◆ **What you have to do**: Say the number of lines holding the word "domain" in the data, and leave out everything else.
[Opening Material supplied section]
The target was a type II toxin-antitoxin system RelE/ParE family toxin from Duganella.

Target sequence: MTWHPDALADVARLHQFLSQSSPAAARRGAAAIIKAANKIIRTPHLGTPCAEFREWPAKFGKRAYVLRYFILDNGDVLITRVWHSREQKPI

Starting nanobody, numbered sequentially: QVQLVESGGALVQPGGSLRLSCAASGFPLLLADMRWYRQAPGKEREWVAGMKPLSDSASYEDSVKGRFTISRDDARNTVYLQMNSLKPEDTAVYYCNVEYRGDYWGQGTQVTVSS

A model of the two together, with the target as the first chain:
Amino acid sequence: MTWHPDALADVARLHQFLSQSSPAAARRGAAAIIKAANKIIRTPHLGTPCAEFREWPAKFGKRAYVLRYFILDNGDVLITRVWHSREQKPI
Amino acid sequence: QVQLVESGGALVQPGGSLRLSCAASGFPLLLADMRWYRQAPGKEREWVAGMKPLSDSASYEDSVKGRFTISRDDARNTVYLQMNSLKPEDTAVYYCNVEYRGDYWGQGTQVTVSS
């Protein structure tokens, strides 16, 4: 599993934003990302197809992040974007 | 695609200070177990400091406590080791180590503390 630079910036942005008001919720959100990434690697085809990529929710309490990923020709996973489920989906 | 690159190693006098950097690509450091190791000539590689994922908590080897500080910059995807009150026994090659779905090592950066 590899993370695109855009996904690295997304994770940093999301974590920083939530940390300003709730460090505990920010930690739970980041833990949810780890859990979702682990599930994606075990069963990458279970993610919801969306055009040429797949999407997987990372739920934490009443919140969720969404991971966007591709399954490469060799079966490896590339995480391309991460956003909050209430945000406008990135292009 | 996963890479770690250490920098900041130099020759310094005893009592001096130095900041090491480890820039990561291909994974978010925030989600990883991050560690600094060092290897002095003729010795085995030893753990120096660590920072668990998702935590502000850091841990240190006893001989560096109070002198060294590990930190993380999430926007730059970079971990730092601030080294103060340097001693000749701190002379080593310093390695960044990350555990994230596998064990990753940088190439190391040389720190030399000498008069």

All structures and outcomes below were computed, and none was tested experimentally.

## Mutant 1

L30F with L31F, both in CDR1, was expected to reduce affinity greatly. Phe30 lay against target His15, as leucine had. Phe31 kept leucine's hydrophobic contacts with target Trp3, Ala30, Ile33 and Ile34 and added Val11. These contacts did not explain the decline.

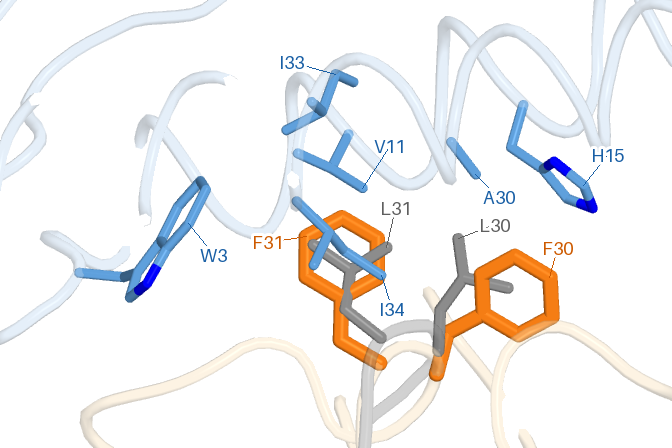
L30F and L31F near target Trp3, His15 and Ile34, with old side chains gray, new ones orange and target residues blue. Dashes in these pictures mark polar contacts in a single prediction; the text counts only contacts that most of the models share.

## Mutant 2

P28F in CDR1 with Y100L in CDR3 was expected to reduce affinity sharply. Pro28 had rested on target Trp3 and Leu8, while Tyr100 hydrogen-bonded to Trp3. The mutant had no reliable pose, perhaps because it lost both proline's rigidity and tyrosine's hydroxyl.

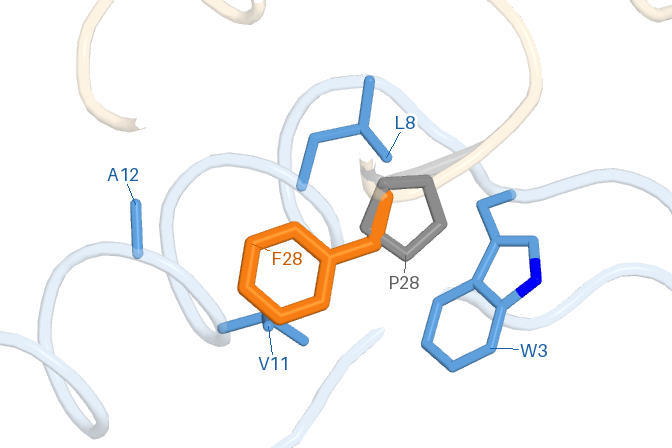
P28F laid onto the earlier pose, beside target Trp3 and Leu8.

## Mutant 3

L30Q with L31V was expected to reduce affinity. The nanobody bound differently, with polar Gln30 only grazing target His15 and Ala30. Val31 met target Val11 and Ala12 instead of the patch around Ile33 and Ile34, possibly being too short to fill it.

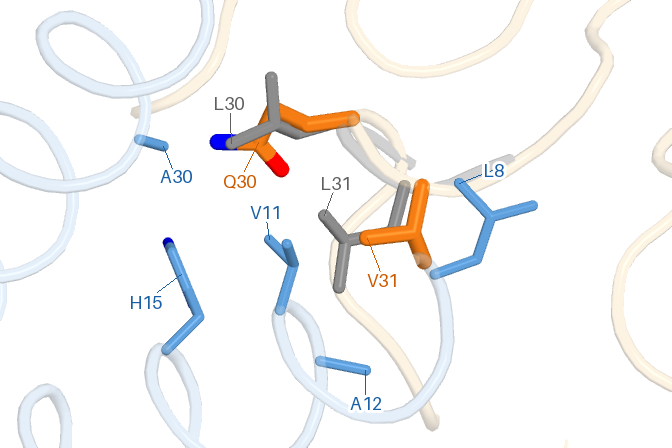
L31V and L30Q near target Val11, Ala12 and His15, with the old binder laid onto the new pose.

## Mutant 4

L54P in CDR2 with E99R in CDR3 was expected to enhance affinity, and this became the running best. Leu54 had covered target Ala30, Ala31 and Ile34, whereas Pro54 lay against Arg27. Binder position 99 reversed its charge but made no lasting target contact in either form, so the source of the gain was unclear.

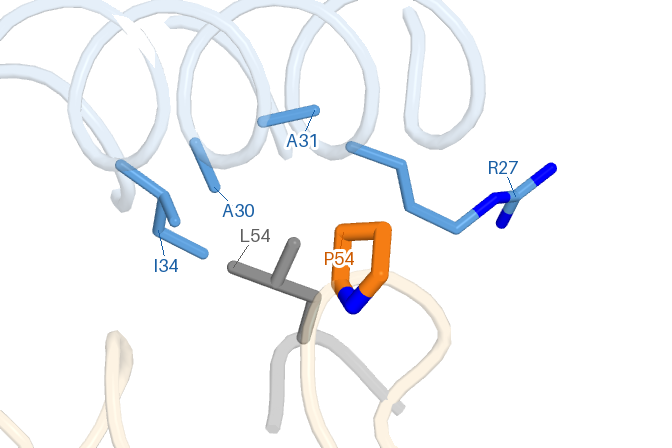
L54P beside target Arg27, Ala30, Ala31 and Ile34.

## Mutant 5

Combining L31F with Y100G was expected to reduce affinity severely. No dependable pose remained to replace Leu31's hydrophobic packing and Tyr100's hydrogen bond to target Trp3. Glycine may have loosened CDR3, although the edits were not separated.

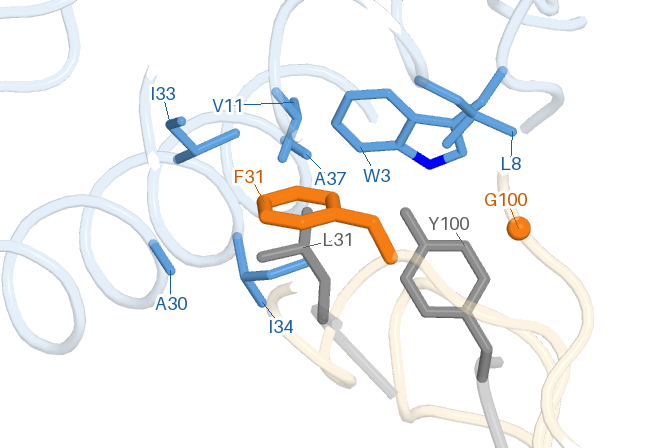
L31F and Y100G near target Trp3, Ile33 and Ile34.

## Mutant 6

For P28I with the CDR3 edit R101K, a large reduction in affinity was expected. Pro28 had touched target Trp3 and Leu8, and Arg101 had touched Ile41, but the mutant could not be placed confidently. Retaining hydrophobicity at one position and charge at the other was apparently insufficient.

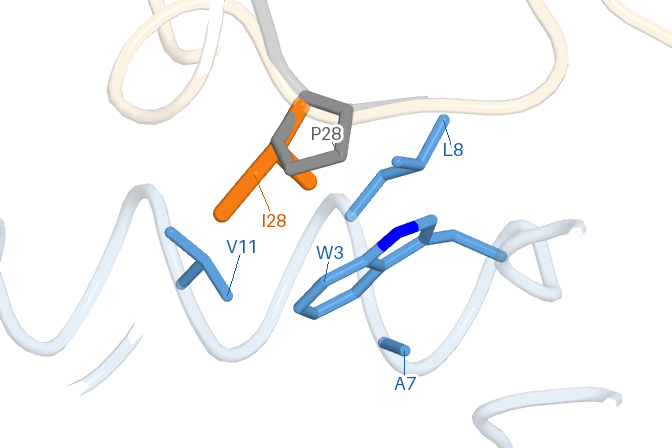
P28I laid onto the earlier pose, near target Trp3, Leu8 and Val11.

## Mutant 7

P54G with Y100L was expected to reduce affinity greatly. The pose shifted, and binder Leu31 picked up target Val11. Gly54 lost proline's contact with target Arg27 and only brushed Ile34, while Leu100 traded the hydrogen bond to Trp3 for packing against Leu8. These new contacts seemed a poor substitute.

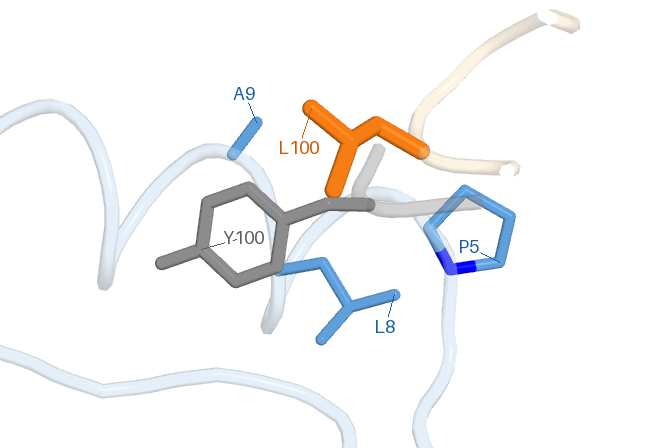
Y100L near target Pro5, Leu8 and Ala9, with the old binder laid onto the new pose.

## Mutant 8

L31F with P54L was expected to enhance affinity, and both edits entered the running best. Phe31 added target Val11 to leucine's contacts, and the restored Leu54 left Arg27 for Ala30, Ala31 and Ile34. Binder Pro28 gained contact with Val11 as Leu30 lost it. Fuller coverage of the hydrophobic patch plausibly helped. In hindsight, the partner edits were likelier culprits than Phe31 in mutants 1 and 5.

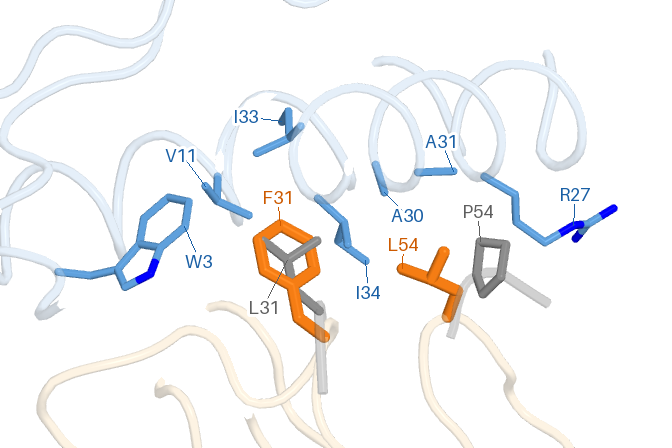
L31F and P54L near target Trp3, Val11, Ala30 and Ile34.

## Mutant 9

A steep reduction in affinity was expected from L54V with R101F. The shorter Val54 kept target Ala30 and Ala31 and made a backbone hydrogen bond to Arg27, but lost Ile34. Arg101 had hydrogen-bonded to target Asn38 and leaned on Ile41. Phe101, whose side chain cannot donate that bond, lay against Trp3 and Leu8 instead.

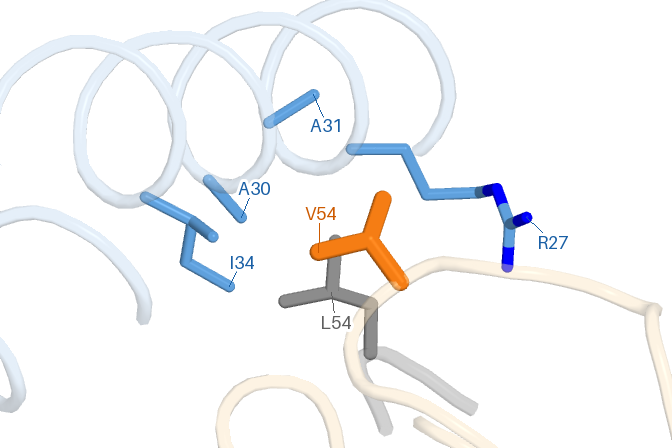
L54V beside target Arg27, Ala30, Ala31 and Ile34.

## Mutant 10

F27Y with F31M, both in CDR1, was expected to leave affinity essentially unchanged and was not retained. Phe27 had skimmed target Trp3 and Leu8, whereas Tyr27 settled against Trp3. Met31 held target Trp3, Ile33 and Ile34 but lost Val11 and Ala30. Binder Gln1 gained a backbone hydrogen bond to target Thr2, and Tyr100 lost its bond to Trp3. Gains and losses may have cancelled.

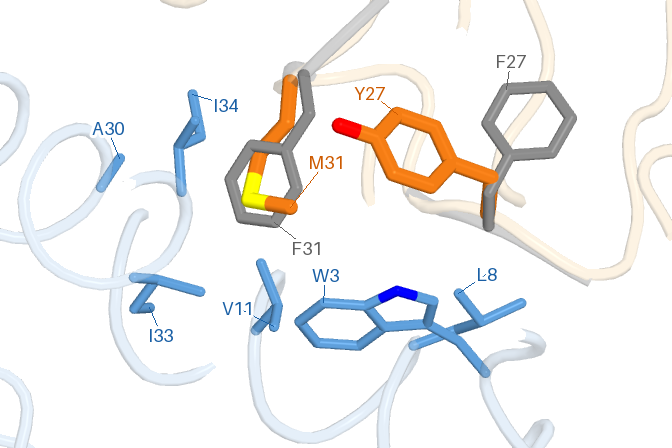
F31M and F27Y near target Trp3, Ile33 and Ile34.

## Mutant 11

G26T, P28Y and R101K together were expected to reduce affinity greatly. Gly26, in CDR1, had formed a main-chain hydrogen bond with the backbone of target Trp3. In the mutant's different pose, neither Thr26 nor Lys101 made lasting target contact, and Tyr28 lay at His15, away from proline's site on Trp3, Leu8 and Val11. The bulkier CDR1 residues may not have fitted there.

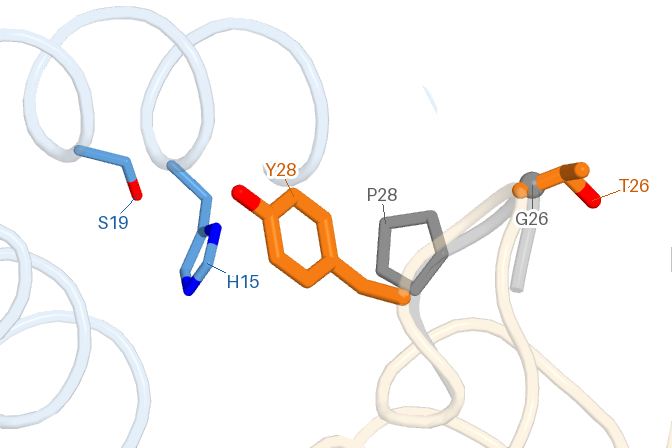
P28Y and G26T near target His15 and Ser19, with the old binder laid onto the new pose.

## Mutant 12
[Closing Material supplied section]
[Opening Material supplied section]
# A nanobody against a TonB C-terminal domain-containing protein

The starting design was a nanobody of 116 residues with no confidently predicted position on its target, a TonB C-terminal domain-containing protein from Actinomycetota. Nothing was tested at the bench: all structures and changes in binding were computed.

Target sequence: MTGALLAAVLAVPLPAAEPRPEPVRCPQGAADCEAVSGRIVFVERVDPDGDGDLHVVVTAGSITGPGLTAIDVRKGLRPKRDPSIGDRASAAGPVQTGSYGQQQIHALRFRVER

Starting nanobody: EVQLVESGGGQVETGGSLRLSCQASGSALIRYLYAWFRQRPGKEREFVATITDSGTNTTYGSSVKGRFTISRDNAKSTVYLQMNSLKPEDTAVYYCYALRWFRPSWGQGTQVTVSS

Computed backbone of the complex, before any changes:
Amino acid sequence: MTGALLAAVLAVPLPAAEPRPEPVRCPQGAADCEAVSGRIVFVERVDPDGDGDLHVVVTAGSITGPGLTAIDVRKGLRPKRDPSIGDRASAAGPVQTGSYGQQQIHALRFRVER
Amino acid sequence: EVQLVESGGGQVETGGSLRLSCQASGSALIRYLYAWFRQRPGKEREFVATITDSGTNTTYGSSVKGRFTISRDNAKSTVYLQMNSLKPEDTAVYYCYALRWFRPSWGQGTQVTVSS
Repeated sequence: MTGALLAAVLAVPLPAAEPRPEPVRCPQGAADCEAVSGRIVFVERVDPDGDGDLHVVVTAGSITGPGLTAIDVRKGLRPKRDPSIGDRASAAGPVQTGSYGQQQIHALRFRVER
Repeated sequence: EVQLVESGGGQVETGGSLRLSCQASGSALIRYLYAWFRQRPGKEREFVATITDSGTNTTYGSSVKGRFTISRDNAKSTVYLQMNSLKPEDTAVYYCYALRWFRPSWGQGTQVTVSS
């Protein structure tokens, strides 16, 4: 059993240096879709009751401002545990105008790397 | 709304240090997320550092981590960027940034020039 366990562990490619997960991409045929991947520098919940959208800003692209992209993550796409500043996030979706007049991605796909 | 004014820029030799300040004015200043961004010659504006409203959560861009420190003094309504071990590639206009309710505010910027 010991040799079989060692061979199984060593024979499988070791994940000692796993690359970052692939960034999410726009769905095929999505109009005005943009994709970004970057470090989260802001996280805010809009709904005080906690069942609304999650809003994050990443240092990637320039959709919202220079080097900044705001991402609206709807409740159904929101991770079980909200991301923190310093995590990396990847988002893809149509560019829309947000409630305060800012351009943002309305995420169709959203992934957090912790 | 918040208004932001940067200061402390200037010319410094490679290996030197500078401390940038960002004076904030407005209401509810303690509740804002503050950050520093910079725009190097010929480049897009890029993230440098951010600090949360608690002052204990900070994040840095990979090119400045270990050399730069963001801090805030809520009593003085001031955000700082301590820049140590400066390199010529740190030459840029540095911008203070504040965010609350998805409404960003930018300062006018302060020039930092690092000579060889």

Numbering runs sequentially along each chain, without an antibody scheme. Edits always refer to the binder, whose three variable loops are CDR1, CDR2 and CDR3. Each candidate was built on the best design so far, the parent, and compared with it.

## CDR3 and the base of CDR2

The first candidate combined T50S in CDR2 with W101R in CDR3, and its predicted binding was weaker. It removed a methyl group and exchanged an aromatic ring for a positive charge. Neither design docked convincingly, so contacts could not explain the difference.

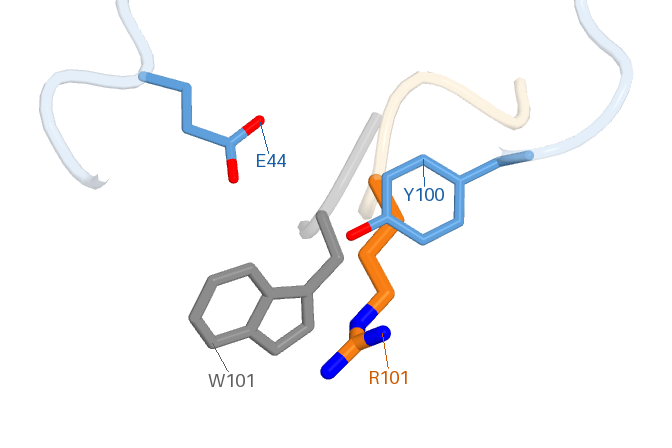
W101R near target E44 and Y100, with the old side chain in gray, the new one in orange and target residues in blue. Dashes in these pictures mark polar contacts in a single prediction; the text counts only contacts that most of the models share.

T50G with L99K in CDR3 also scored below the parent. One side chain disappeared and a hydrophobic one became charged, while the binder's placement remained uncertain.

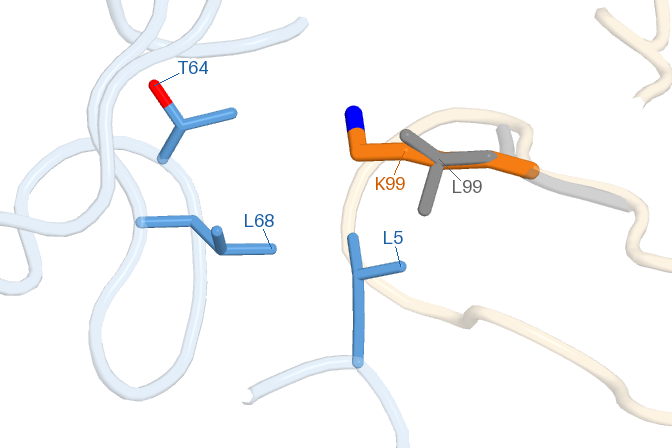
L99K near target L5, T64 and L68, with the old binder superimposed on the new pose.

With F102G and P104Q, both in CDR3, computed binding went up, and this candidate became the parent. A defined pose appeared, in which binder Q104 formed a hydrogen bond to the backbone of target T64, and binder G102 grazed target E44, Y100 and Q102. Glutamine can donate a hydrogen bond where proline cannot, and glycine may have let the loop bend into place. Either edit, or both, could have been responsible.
[Closing Material supplied section]
◆ **Answer area**: 2